No olvidemos. No podemos olvidar a los millones de mujeres y de hombres que desde Tejas hasta el cabo de Hornos, con aquella pelea enorme, dieron nacimiento a América Latina, a nuestra América, desde aquella América imperial de virreinatos, audiencias, inquisición y capitanías generales.
(Ilustración: "Batalla inmortal", de Antonio Ñico)
Con esta trepidante imagen, José Martí desenvolvía el 19 de diciembre de 1889 su relato del proceso emancipador hispanoamericano ante los delegados a la Conferencia Internacional Americana de Washington. Dos tesis centrales desplegaba el cubano en aquel discurso conocido con el nombre de “Madre America”. La primera: que aquel largo proceso en cuya conmemoración bicentenaria nos adentramos se desenvolvió a lo largo de todo el continente: “ la América entera” subió al caballo para el galope liberador. La segunda tesis de la formidable oración martiana es que esa epopeya fue original, partió de sí misma, por mucho que debiera a la ola y al entusiasmo revolucionario que sacudía a Europa durante los inicios de esta gran pelea nuestra.

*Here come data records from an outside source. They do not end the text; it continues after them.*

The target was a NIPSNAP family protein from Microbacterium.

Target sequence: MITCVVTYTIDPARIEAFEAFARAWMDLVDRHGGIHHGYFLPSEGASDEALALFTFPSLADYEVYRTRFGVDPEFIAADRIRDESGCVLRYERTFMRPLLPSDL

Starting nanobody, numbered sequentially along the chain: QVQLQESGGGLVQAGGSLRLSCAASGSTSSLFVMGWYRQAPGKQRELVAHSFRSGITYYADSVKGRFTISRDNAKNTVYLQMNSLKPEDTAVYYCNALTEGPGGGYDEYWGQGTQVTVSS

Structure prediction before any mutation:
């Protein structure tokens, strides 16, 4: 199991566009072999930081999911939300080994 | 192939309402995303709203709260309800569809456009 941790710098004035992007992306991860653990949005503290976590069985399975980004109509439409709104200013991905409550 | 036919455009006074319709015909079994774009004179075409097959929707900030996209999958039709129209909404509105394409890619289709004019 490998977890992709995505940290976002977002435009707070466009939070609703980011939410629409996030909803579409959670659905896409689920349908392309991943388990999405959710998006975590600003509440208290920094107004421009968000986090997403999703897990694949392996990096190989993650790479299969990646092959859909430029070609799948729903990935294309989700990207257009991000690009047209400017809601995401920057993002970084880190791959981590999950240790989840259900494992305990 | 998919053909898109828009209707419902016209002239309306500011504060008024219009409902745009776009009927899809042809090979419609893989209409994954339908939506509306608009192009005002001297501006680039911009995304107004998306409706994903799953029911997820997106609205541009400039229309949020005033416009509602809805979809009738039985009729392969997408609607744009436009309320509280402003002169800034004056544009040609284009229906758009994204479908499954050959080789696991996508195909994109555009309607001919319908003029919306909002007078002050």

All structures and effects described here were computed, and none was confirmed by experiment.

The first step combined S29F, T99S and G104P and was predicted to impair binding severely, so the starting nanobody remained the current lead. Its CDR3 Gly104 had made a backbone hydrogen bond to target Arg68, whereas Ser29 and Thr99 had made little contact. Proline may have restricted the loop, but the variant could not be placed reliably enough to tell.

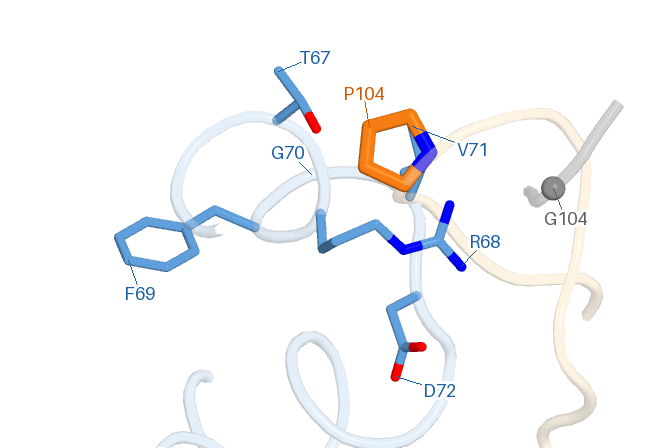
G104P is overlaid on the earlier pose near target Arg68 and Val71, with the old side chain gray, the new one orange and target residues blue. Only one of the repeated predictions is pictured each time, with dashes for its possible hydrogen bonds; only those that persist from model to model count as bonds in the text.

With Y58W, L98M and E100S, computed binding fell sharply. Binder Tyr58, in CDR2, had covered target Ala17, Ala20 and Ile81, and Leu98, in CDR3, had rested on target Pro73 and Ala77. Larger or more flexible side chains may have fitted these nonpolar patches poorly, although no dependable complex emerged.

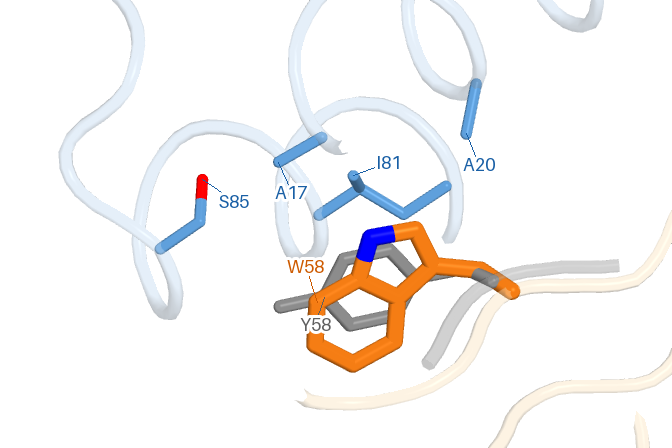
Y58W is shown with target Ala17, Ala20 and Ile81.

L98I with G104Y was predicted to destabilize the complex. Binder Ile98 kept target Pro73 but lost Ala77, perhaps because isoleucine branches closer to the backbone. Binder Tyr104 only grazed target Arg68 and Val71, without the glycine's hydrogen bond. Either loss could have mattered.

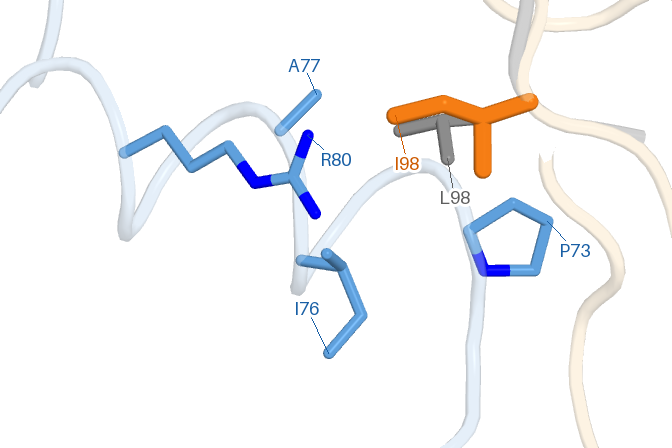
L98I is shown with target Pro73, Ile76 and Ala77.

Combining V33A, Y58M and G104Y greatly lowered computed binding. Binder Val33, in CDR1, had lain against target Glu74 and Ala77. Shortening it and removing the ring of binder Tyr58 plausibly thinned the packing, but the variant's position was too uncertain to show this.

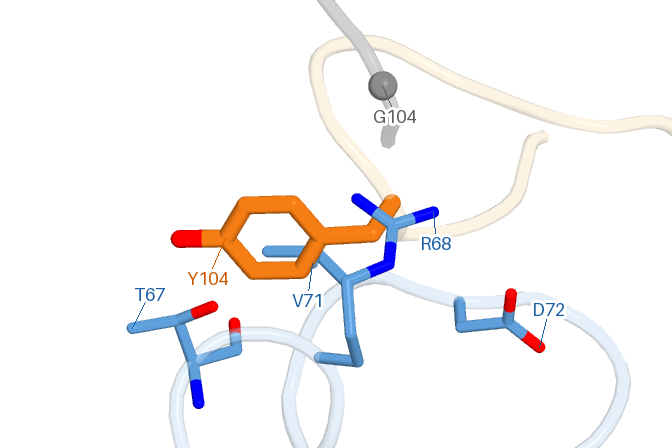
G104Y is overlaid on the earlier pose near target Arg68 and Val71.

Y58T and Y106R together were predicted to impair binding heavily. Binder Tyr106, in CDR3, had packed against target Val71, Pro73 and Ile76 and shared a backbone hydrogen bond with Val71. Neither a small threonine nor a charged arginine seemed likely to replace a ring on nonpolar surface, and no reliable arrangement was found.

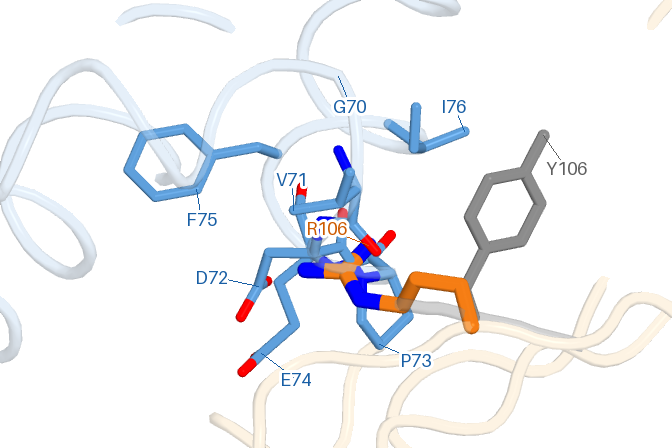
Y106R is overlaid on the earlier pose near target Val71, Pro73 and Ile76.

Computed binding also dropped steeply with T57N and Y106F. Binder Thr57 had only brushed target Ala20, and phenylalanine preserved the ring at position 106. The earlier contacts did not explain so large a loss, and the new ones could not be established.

Buscaba el cubano los sentimientos de sus oyentes, y les sacudía su orgullo por la patria grande fundada de un golpe formidable que abarcó más de un cuarto de siglo, justamente cuando aquellos que le escuchaban se reunían en la capital de Estados Unidos, convocados por el gobierno de ese país para establecer los mecanismos de su hegemonía.

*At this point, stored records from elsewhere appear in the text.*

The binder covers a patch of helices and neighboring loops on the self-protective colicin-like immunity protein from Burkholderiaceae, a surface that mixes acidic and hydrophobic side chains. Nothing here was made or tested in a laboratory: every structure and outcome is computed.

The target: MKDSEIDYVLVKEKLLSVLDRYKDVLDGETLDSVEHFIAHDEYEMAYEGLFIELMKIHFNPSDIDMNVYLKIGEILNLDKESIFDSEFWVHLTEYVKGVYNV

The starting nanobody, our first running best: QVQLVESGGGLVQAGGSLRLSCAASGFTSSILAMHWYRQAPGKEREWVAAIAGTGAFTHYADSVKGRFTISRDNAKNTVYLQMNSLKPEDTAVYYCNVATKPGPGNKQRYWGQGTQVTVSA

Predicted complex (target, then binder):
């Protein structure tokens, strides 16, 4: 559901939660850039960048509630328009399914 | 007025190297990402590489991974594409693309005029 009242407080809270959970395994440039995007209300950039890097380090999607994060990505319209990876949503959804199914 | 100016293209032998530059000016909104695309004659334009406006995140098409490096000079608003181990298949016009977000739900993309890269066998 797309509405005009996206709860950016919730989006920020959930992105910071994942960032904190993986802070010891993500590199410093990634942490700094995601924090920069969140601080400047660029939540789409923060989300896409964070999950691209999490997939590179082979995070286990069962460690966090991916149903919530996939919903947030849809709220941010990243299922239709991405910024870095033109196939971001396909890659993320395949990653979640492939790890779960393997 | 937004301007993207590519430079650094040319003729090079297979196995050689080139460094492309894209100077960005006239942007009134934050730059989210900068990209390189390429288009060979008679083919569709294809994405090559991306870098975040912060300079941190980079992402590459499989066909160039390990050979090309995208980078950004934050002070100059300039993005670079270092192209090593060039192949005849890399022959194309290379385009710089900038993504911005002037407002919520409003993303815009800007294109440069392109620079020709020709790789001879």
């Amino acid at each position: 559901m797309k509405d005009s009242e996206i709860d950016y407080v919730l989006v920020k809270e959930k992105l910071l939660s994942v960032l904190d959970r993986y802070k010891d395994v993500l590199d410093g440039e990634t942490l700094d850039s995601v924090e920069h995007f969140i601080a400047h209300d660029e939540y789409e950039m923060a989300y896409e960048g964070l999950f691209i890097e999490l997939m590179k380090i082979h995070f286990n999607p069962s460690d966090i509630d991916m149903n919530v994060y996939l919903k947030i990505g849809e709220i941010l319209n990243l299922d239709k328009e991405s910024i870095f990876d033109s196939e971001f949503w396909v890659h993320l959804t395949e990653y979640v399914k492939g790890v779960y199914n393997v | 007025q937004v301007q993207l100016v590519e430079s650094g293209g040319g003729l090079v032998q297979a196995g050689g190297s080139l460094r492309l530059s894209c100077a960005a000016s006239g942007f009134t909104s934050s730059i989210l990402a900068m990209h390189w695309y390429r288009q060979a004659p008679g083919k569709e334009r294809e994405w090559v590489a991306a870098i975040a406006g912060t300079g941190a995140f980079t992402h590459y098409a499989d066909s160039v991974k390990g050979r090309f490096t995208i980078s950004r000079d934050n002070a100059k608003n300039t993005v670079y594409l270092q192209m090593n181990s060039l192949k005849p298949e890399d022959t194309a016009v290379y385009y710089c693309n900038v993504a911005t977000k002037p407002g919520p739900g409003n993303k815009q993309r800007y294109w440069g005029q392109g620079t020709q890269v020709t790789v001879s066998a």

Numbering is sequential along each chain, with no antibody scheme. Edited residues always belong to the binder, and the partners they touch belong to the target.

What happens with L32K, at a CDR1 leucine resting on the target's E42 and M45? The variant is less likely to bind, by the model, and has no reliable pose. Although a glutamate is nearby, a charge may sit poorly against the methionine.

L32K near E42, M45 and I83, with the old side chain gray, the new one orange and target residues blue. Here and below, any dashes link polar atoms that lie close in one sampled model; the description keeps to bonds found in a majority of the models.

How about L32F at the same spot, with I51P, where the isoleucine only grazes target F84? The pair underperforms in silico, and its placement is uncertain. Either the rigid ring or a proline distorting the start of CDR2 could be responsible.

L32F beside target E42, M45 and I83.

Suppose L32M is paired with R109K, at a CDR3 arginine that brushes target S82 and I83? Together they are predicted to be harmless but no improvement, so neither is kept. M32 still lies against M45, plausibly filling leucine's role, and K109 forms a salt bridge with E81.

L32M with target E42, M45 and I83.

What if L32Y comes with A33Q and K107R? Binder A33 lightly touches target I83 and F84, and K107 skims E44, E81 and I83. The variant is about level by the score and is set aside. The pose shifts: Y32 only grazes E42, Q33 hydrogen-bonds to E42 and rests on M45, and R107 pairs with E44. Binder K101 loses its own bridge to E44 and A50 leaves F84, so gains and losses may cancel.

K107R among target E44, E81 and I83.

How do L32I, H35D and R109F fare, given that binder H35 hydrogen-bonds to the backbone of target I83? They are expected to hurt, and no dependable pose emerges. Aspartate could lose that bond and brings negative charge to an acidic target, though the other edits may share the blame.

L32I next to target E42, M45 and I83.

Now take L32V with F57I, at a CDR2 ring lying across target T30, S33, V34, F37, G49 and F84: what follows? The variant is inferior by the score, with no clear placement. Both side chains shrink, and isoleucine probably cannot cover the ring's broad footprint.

Sabía muy bien Martí que continuaba entonces, a finales del siglo XIX, la batalla emancipadora, o, más bien, que se desenvolvía bajo los nuevos contextos definidos por el desborde del naciente imperio. De ahí, pues, que el orador recurriera al tema de la primera independencia, alcanzada, según él, gracias a la unidad y a la decisiva presencia de las masas populares (los indios, los rotos, los cholos, los negros, los gauchos, los araucos indomables, nos dice Martí), factores ambos —unidad y masas populares— imprescindibles para la nueva etapa que comenzaba.

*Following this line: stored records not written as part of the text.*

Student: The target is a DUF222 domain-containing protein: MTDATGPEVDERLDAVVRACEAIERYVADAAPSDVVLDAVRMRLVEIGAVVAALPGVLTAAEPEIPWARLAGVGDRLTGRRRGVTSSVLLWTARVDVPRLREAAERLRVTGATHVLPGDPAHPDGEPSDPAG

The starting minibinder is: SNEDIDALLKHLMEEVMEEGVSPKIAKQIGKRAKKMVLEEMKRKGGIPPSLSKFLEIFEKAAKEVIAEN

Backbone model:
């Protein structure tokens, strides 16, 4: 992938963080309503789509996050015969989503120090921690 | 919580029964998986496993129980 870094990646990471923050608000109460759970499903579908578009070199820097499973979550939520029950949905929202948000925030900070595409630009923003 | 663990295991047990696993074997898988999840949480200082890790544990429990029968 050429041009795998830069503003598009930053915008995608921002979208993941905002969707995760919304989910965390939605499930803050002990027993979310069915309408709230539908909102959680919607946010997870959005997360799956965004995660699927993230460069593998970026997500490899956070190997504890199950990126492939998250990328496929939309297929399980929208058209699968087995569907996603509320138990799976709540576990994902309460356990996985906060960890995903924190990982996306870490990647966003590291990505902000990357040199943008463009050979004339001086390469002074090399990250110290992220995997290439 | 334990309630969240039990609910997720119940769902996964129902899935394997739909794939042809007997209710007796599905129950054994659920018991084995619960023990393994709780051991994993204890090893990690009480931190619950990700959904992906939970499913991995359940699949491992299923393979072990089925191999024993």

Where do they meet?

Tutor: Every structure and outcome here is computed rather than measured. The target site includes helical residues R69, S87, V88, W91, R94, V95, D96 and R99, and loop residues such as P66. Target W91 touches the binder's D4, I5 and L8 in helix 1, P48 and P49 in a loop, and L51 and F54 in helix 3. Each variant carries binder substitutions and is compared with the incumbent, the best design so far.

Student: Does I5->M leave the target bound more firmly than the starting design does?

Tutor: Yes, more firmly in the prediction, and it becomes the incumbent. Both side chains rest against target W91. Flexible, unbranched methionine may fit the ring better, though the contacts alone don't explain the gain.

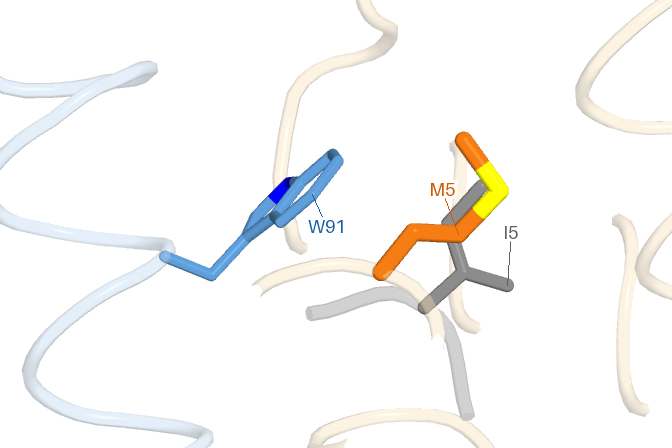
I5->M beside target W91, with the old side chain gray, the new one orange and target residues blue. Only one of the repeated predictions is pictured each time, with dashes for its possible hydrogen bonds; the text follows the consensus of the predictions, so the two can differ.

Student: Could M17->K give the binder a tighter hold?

No fue clase de historia aquel discurso llamado “Madre América”, sino fino, previsor y hondo análisis político sustentado en la interpretación de la historia, el entregado por aquel reconocido escritor y periodista que renovaba nuestra lengua, que estaba cambiando la sensibilidad literaria y que estaba transformando los paradigmas y las perspectivas al uso dentro del pensamiento latinoamericano.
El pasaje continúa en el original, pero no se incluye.